◆ Dataset records
- - - - - - -

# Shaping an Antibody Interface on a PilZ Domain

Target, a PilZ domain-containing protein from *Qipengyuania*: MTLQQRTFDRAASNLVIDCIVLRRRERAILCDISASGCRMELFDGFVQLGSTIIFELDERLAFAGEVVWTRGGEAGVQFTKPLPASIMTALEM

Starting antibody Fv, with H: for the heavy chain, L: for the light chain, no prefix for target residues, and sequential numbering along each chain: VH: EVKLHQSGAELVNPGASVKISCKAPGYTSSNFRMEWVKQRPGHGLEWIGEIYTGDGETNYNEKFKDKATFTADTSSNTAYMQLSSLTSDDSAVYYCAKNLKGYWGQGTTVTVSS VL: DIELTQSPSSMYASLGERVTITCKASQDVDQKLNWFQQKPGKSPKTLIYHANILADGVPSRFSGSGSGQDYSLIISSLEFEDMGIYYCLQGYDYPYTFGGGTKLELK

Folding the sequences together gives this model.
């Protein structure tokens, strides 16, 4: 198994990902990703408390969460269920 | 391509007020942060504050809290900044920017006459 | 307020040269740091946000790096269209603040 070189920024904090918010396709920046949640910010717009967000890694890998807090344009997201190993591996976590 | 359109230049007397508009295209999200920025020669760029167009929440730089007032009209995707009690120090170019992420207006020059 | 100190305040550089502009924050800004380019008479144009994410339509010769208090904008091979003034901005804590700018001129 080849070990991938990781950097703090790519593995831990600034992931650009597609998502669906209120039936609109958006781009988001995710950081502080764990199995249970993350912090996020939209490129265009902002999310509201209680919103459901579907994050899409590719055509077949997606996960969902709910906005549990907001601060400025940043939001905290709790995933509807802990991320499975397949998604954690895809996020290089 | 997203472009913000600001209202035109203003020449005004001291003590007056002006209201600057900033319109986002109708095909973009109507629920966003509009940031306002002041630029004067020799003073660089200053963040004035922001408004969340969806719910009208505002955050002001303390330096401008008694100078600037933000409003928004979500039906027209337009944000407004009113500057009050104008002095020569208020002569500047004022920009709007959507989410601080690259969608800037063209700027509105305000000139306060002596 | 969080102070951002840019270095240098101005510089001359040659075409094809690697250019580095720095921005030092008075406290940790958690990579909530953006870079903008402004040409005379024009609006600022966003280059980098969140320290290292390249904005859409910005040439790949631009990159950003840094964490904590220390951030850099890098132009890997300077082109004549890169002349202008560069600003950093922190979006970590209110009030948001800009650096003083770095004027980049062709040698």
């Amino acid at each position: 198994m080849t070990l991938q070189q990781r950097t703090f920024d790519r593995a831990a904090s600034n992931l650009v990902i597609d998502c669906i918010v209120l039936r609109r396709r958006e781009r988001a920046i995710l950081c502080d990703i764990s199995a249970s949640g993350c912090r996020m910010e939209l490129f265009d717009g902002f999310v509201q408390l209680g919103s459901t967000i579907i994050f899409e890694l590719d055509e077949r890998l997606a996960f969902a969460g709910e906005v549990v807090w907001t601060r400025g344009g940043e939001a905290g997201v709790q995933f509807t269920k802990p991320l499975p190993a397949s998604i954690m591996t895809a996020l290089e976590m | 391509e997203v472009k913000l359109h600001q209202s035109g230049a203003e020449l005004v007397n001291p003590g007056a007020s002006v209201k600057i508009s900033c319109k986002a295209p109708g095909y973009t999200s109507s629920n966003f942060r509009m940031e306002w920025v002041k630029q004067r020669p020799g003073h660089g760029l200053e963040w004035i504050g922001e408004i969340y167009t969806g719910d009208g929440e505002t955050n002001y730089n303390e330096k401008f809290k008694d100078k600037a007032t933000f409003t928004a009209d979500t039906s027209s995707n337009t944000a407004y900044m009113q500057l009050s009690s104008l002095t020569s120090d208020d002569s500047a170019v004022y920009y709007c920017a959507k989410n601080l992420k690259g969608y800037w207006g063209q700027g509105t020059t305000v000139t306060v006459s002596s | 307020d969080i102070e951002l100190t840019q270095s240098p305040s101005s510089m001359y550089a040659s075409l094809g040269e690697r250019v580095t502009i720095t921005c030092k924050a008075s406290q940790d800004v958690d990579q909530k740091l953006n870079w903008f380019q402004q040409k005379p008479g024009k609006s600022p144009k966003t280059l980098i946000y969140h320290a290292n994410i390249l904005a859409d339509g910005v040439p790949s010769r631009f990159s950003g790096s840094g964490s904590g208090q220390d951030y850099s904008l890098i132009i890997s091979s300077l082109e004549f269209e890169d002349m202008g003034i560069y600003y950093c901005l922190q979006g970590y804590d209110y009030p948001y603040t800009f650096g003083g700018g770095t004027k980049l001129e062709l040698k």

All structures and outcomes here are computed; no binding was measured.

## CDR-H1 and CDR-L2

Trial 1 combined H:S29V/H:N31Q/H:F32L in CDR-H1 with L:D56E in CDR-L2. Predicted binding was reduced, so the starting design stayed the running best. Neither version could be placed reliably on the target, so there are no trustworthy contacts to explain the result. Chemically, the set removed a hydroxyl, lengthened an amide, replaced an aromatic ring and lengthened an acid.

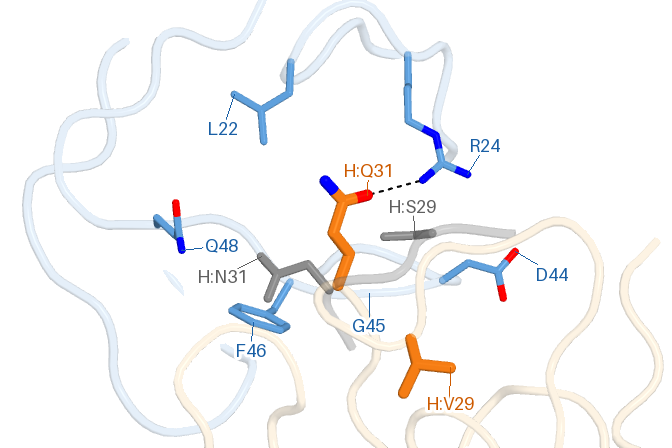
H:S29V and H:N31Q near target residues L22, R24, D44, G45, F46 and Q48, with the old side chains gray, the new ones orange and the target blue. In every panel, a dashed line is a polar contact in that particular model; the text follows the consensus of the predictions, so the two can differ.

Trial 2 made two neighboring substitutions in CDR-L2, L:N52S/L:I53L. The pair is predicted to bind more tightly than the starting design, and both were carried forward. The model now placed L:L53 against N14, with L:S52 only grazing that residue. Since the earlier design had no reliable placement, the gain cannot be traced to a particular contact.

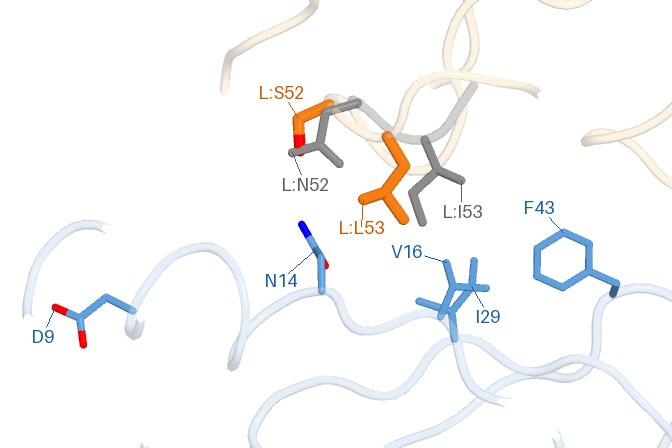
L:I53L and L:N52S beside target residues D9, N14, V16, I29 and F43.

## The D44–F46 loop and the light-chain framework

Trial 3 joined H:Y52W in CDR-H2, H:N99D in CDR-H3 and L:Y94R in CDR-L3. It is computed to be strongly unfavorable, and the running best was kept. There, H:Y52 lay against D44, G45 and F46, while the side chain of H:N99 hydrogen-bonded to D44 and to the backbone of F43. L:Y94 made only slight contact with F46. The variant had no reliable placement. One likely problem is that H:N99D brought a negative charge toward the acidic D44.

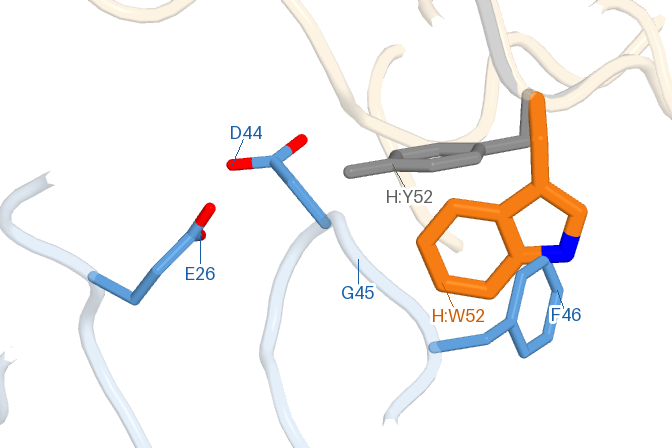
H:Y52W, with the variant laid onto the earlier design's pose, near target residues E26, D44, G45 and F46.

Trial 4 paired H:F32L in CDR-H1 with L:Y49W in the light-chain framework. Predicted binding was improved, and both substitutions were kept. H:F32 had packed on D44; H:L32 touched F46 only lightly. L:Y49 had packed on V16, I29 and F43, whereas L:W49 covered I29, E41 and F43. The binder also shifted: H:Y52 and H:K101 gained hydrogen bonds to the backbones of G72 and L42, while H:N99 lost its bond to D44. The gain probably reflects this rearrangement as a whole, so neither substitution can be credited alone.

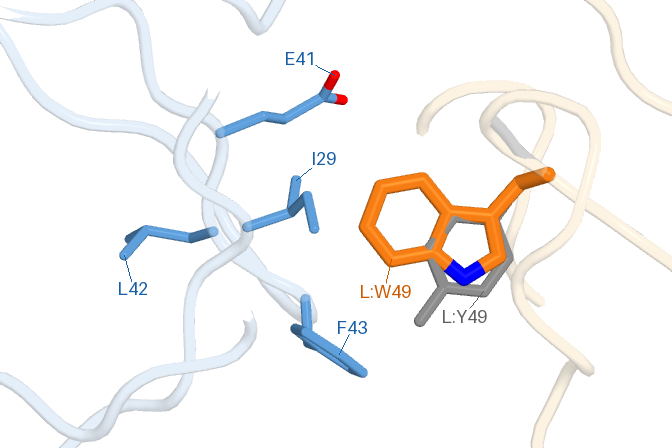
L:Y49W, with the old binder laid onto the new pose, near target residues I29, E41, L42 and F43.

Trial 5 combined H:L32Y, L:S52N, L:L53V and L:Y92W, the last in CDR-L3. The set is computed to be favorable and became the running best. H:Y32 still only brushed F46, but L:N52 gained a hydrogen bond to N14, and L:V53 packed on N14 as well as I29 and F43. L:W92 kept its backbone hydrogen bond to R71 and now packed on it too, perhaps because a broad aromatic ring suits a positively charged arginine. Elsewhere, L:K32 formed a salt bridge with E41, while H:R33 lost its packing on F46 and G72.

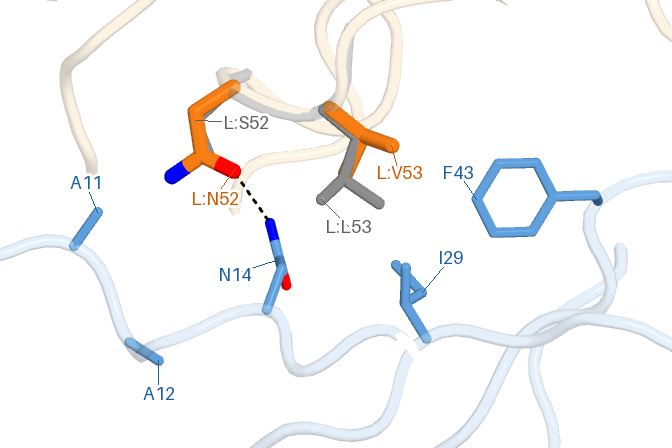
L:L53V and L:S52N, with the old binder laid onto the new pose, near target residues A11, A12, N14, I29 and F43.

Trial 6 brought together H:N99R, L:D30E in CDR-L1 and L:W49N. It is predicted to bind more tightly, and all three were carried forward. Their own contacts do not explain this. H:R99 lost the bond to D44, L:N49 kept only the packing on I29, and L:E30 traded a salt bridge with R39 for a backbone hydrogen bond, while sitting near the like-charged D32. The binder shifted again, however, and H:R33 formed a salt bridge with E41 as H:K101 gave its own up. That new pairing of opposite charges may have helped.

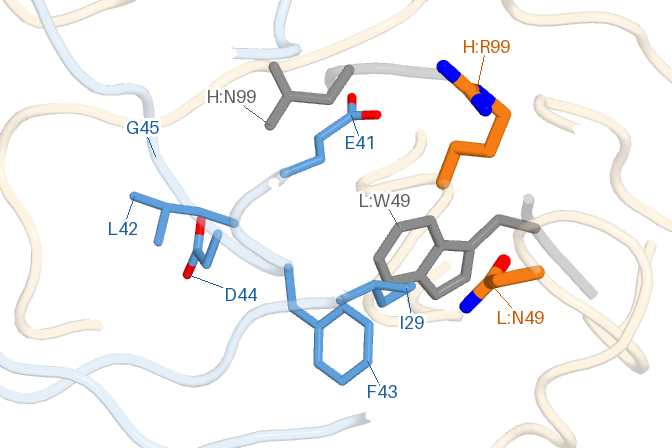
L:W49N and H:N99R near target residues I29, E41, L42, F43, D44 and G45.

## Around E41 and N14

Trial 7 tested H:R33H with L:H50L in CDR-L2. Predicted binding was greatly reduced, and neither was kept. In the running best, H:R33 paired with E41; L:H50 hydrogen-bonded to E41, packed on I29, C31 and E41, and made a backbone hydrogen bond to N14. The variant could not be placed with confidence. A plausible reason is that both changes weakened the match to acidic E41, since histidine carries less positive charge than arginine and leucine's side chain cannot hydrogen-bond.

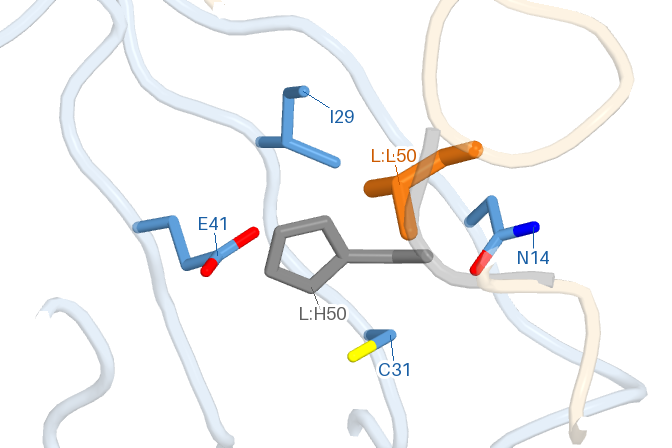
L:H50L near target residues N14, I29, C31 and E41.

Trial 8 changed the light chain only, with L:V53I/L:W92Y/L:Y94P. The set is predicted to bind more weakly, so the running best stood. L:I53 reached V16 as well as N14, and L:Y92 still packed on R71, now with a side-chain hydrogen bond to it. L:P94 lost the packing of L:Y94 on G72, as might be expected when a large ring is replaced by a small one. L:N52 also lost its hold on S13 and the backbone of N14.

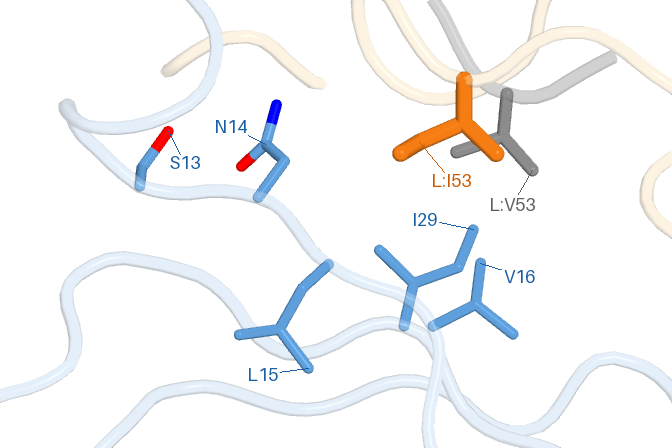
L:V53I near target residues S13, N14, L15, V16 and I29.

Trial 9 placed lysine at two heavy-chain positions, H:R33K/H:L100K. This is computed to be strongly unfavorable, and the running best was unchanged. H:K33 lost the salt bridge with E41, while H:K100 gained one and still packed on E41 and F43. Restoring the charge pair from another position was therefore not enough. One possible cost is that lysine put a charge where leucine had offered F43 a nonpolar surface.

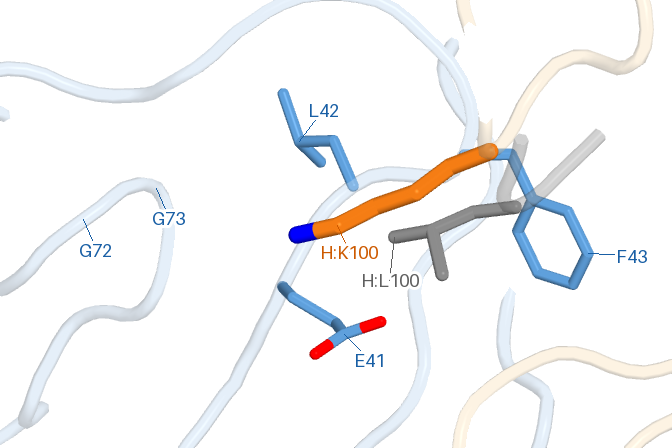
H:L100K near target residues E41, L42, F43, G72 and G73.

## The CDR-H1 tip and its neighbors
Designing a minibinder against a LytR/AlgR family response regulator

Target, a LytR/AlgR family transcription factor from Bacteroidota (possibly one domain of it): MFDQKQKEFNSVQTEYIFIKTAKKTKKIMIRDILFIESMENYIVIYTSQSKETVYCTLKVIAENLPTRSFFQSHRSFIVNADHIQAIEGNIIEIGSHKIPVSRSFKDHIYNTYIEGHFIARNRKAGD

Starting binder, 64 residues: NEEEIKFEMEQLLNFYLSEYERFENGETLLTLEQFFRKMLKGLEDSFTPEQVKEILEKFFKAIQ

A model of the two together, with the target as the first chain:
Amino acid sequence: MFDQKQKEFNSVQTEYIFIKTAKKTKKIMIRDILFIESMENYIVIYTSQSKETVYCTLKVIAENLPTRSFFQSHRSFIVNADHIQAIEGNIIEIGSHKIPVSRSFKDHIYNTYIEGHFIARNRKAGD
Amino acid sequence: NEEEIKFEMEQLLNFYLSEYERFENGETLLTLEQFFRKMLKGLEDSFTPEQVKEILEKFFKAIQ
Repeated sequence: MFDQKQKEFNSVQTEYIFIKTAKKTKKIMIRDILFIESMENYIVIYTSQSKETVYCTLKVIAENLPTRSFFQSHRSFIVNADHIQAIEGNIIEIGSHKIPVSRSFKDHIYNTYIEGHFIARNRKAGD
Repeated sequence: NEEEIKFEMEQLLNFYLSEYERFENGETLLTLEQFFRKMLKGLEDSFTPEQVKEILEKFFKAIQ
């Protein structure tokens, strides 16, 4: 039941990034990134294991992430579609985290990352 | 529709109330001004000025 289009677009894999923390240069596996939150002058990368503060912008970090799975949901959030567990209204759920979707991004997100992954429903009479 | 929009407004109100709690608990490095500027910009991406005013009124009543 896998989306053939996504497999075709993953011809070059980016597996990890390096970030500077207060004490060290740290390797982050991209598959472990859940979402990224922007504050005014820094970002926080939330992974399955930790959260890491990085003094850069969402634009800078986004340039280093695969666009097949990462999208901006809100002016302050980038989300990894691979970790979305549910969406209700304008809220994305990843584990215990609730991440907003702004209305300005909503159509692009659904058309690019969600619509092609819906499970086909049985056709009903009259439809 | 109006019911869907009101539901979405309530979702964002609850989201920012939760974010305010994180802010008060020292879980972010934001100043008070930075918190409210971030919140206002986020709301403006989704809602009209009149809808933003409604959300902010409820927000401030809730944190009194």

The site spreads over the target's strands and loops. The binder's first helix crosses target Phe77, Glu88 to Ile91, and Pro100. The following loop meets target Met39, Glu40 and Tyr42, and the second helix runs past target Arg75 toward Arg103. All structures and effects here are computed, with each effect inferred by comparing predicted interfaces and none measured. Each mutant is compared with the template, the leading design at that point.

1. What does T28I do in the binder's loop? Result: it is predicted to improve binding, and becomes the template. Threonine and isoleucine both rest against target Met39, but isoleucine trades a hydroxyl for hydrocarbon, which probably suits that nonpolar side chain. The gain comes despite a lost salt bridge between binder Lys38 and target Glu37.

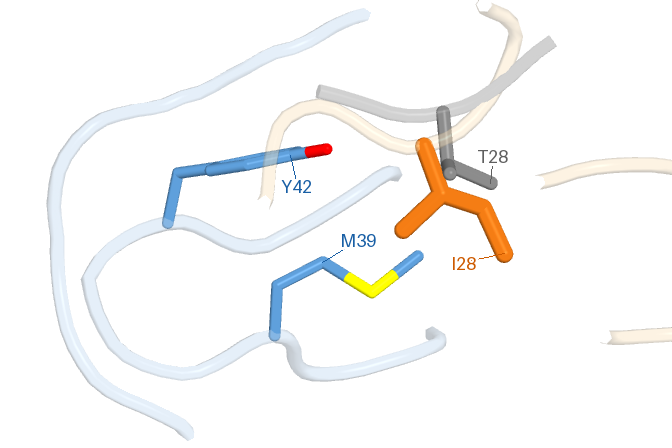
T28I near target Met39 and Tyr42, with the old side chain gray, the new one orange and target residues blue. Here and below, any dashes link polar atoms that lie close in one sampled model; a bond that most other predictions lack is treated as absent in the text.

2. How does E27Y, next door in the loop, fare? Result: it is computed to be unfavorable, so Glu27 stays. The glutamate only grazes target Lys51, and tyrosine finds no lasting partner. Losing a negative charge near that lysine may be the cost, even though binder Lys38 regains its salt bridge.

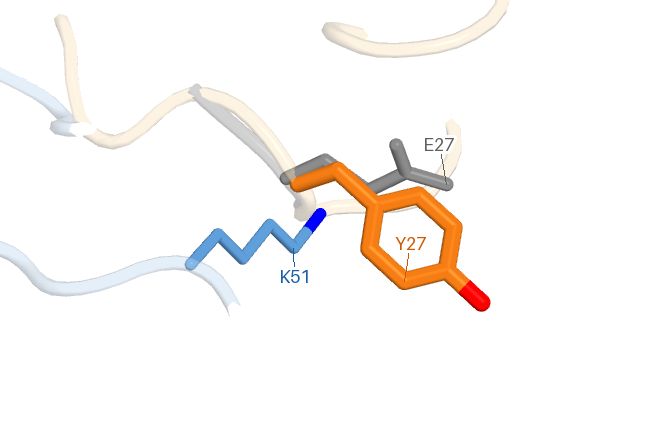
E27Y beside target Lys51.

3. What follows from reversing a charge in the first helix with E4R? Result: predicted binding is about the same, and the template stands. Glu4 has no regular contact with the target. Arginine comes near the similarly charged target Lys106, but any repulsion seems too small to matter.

- - - - - - -

◆ Assigned task
Print exactly the lines of the listing above starting at the line containing "Target, a PilZ" and ending at the line containing "Folding the sequences", both included.

◆ Answer to this task
Target, a PilZ domain-containing protein from *Qipengyuania*: MTLQQRTFDRAASNLVIDCIVLRRRERAILCDISASGCRMELFDGFVQLGSTIIFELDERLAFAGEVVWTRGGEAGVQFTKPLPASIMTALEM

Starting antibody Fv, with H: for the heavy chain, L: for the light chain, no prefix for target residues, and sequential numbering along each chain: VH: EVKLHQSGAELVNPGASVKISCKAPGYTSSNFRMEWVKQRPGHGLEWIGEIYTGDGETNYNEKFKDKATFTADTSSNTAYMQLSSLTSDDSAVYYCAKNLKGYWGQGTTVTVSS VL: DIELTQSPSSMYASLGERVTITCKASQDVDQKLNWFQQKPGKSPKTLIYHANILADGVPSRFSGSGSGQDYSLIISSLEFEDMGIYYCLQGYDYPYTFGGGTKLELK

Folding the sequences together gives this model.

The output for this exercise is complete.